Das Denkmalrettercamp findet vom 1. bis 12. Juni 2026 auf Kramers Gut in Helmstedt statt. Es ist aus den Fluthilfecamps der Jugendbauhütten – ein Projekt der Deutschen Stiftung Denkmalschutz in Trägerschaft der Internationalen Jugendgemeinschaftsdienste – nach der Ahrtal-Katastrophe 2021 hervorgegangen. Die Idee der gemeinsamen bundesweiten Hilfe wurde weiterentwickelt zu einem mobilen, bundesweiten Einsatzformat: Junge Freiwillige aus ganz Deutschland arbeiten zeitlich begrenzt an ausgewählten Denkmalen, um diese mit praktischer handwerklicher Arbeit vor Ort instand zu setzen und zu deren Erhalt beizutragen.

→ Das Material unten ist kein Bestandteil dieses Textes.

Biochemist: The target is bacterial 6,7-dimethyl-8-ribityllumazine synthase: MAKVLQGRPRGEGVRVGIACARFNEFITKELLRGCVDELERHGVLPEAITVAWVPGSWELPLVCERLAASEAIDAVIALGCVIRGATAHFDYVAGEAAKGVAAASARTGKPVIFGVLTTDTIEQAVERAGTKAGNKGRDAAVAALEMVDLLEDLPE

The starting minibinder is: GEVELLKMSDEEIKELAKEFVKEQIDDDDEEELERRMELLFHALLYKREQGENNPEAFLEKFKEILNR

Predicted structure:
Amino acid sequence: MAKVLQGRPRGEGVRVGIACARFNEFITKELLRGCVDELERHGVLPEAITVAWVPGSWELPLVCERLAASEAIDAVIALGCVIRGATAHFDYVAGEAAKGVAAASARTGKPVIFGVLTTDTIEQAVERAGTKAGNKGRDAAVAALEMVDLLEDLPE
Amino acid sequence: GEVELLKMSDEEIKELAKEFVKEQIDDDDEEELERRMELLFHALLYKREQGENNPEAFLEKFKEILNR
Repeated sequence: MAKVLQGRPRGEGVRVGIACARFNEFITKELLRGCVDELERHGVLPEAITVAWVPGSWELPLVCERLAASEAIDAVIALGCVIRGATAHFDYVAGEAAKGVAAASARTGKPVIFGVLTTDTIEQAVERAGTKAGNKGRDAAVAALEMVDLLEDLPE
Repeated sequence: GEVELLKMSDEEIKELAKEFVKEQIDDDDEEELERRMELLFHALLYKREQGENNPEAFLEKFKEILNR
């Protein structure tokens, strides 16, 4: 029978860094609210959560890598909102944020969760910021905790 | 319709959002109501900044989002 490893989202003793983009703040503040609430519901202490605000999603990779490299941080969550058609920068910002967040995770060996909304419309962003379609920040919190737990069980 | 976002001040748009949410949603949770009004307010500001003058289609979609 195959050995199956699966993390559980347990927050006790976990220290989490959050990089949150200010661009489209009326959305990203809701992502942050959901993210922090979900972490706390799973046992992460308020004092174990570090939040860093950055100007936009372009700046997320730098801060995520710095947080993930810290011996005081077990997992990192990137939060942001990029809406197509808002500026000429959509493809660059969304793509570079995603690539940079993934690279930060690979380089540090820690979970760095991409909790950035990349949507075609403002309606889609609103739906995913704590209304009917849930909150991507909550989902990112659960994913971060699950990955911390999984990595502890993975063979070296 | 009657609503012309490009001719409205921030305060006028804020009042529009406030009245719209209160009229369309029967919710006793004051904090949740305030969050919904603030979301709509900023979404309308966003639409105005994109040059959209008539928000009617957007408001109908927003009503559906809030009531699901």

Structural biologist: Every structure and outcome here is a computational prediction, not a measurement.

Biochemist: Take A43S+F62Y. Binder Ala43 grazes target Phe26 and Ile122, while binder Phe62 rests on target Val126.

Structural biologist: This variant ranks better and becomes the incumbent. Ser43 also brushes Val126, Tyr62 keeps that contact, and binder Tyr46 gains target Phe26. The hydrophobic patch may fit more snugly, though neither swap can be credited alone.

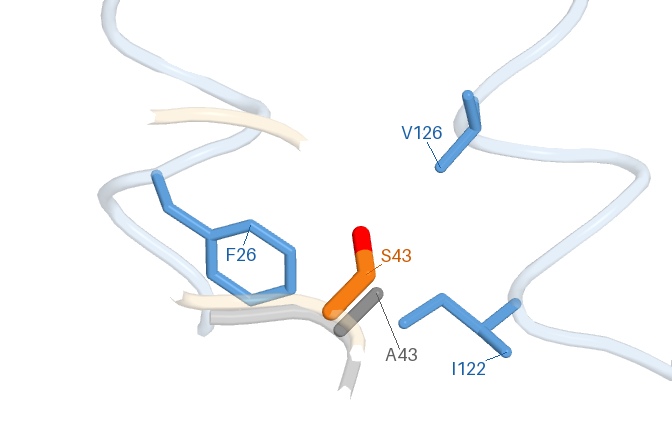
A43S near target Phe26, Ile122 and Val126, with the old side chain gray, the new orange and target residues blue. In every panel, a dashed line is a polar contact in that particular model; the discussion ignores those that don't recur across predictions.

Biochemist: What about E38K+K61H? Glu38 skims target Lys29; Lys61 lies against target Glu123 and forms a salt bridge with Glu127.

Bundesweit unterhält die DSD 16 Jugendbauhütten mit jährlich rund 350 Plätzen. Jugendliche zwischen 16 und 26 Jahren erlernen traditionelle Handwerkstechniken, wenden sie am Original an und erfahren das Besondere, Echte und Authentische mit eigenen Händen. Mit den Internationalen Jugendgemeinschaftsdiensten (ijgd) hat die DSD einen erfahrenen Partner an ihrer Seite, der die Umsetzung im Rahmen der staatlich anerkannten Freiwilligendienste sicherstellt. Rund 80 Prozent der Teilnehmenden bleiben nach ihrem Freiwilligen Sozialen Jahr im Handwerk, in der Denkmalpflege oder in der Restaurierung und beginnen häufig eine Ausbildung oder ein Studium in diesem Bereich. Einsatzstellen leisten damit einen wichtigen Beitrag zum Erhalt des kulturellen Erbes.
Vorbild für die Jugendbauhütten sind die mittelalterlichen Bauhütten, in denen gemeinsam gelebt und gearbeitet wurde. Hier lernte der Lehrling vom Meister am Original.